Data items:
######
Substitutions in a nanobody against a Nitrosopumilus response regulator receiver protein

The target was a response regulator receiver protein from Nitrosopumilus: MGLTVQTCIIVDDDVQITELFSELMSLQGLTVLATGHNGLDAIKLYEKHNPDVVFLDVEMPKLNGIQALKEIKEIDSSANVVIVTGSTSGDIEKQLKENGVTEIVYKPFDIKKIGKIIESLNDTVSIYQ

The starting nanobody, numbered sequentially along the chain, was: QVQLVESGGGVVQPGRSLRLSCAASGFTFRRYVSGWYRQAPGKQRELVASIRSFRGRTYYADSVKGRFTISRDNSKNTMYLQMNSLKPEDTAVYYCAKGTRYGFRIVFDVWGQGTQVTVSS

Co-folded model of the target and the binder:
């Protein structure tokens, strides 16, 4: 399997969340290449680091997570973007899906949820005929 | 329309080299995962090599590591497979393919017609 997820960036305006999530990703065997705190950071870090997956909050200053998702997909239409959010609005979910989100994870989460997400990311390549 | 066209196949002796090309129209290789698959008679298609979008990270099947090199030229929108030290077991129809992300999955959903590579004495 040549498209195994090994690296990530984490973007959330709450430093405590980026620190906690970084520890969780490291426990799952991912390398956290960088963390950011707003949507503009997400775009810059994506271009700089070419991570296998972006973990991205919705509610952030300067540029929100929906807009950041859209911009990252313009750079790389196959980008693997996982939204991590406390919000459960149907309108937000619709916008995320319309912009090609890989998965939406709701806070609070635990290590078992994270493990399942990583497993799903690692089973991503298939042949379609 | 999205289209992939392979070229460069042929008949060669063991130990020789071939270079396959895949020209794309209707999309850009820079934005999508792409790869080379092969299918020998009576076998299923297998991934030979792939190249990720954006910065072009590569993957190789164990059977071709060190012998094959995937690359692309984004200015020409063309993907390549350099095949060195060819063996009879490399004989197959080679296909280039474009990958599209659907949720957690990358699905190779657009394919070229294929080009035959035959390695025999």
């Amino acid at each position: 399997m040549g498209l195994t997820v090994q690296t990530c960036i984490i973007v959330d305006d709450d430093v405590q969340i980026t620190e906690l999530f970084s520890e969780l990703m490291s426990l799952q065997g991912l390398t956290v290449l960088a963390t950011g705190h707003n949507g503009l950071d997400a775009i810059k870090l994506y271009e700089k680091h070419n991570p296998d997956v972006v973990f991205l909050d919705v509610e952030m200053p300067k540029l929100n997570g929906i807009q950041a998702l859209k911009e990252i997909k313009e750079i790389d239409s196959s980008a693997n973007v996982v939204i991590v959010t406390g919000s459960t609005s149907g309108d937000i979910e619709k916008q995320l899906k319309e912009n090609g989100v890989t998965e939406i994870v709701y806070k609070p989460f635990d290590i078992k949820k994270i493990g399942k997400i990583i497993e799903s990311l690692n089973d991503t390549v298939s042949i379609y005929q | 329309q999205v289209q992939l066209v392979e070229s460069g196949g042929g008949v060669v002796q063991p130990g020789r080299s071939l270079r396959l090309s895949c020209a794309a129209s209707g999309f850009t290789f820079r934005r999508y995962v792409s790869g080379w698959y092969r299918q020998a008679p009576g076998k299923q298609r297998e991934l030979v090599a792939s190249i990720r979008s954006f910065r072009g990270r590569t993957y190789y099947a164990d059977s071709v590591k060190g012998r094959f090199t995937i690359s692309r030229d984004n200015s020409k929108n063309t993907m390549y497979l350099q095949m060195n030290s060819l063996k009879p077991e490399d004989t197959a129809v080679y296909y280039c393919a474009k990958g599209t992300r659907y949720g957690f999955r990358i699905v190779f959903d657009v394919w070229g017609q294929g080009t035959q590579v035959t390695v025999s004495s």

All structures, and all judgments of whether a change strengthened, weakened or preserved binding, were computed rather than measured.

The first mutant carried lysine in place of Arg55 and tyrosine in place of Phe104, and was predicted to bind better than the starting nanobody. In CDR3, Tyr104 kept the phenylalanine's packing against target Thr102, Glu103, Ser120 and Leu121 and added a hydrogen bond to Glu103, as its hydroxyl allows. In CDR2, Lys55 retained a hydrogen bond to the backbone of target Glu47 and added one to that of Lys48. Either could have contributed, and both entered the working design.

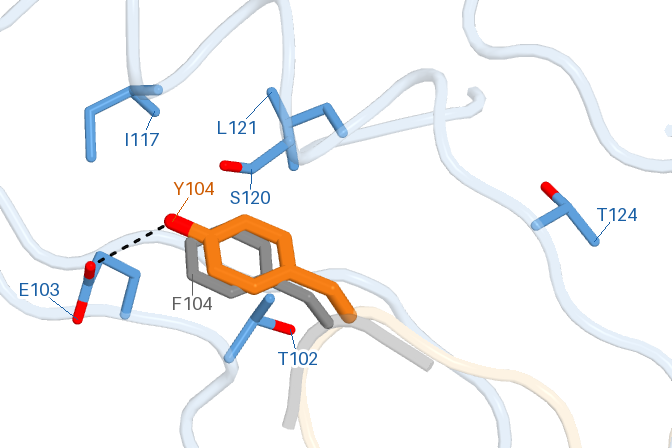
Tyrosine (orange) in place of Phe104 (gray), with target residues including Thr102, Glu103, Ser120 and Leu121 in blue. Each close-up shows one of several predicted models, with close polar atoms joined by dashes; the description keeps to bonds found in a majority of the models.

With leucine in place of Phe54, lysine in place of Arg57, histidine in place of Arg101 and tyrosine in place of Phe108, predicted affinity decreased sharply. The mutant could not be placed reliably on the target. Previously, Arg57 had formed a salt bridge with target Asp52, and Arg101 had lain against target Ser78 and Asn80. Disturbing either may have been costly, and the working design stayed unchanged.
######
Problem to solve -
Count every line above that holds the string "response" and give the total, nothing more.

Output of the task -
2